Karnak se frotó los ojos y dejó que el silencio se espesara. Era la pregunta que temía.
—Hay momentos en los que hay que tomar decisiones difíciles, y éste es uno de ellos. Puede que nuestra presencia aquí proporcione esperanzas a la población, pero son vanas. Skarta es indefendible. Egel lo sabe, yo lo sé, y por eso realiza incursiones en el oeste, para mantener a los vagrianos en movimiento, para desconcertarlos, y ojalá sirva para prevenir una invasión a gran escala aquí. Pero retenemos tropas que se necesitan con urgencia en otros lugares. Dejaremos una fuerza simbólica de doscientos hombres. Nada más.
—Los barrerán del mapa —dijo Jonat poniéndose de pie, con el rostro encendido de cólera.
—Si los vagrianos atacan —replicó Karnak—, los barrerán de todos modos. En este momento el enemigo espera que Purdol caiga y no se arriesgará a entrar en el bosque. Defender Purdol es la mejor oportunidad para Skarta y el resto de pueblos de Skultik. Egel se quedará con menos de cuatro mil hombres, pero llegan más de las montañas de Skoda. Tenemos que ayudarle a ganar tiempo.
»Sé qué pensáis: que es una locura. Estoy de acuerdo. Pero los vagrianos cuentan con todas las ventajas. Los puertos principales están en sus manos. Han obligado a retroceder al ejército lentriano. Drenan ha caído y las rutas a Mashrapur están cerradas. Sólo Purdol resiste. Si cae antes de que Egel pueda salir, estamos acabados; liquidarán a los drenai. Ofrecen las mejores tierras drenai a granjeros vagrianos, y los mercaderes ya hacen planes para el día en que todas nuestras tierras formen parte de la Gran Vagria. Estamos sentenciados, a no ser que tomemos las riendas de nuestro destino y lo arriesguemos todo.
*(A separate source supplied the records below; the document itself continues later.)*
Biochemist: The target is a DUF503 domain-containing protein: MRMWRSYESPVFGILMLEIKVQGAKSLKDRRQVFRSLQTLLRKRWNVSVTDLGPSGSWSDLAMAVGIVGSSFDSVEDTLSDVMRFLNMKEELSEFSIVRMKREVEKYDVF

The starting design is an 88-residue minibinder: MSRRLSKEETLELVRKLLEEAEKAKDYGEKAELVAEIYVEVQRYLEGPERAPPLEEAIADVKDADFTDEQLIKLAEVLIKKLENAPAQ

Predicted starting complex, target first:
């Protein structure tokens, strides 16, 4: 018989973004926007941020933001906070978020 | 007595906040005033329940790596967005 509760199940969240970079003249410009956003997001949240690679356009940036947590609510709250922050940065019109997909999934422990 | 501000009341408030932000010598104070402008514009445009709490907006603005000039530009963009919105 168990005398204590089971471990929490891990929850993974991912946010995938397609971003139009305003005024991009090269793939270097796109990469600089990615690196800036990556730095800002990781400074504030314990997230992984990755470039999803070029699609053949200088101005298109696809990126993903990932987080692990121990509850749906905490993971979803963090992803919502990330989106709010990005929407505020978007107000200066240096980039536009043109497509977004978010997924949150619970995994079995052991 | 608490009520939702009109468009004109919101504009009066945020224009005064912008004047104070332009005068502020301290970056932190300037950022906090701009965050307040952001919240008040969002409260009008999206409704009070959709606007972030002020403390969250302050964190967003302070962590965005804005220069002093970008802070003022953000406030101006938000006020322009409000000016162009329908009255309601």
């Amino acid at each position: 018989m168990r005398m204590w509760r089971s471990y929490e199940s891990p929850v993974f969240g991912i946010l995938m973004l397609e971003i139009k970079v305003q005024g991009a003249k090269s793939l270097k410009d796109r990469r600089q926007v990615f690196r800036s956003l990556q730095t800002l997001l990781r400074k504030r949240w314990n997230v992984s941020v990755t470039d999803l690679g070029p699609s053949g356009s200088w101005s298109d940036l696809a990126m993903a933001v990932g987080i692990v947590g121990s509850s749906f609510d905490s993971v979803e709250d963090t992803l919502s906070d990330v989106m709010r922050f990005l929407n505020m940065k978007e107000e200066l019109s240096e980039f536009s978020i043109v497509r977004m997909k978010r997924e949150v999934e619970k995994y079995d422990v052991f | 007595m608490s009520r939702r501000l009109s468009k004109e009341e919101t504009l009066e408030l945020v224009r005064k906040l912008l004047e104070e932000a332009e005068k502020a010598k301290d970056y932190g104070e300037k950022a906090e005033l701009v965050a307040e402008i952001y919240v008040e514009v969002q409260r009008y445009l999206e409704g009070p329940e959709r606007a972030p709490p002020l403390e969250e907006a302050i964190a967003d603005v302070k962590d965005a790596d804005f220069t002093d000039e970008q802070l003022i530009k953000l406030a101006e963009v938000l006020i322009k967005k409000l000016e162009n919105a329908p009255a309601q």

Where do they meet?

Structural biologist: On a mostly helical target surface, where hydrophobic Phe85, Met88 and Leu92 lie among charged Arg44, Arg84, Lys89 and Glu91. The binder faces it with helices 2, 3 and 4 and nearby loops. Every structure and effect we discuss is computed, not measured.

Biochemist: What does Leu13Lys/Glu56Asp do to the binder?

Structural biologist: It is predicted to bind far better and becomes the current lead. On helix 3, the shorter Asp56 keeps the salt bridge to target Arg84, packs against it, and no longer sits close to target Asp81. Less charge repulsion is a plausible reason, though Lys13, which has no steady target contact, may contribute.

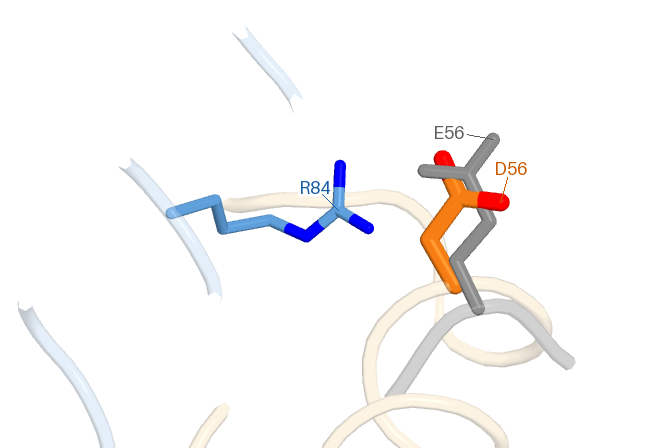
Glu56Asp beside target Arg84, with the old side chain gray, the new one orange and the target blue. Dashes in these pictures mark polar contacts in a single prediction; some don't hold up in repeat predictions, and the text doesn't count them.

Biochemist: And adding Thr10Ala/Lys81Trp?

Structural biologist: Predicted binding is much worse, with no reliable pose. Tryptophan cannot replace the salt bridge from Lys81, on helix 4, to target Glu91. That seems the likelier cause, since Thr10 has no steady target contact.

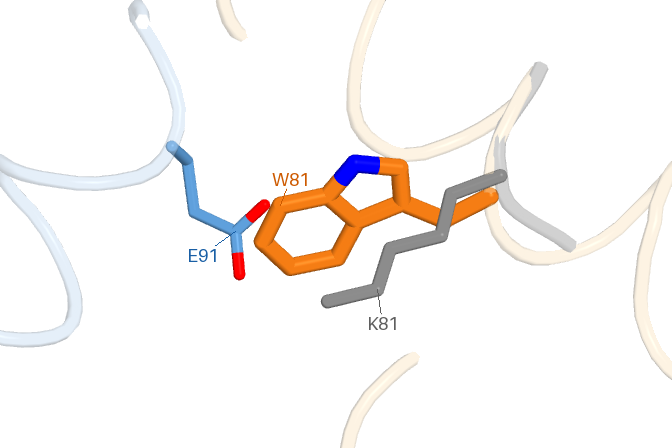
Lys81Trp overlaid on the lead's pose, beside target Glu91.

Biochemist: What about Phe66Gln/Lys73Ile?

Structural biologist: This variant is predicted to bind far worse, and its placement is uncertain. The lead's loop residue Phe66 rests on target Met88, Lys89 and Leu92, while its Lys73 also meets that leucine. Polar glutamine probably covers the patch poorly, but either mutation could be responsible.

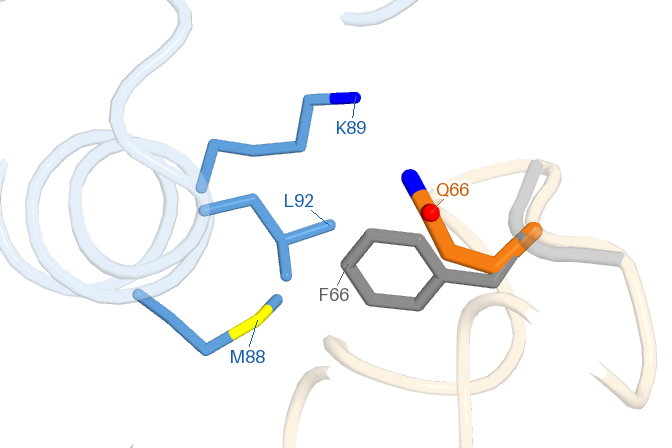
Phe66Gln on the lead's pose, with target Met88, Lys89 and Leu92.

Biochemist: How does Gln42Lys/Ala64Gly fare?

»Es muy sencillo, amigos: ya no hay margen de maniobra. No nos queda elección; debemos coger al toro por los cuernos y esperar que se debilite antes de que nos agotemos. Mañana nos vamos a Purdol.
En el fondo Gellan sabía que la empresa era peligrosa; además, una sombra de duda le decía que el verdadero motivo de que Karnak deseara ayudar a Purdol se debía más a la ambición personal que a la sensatez estratégica. No obstante…
¿No era preferible seguir a un líder carismático hasta las puertas del Infierno, en lugar de ir tras un general mediocre hacia una opaca derrota?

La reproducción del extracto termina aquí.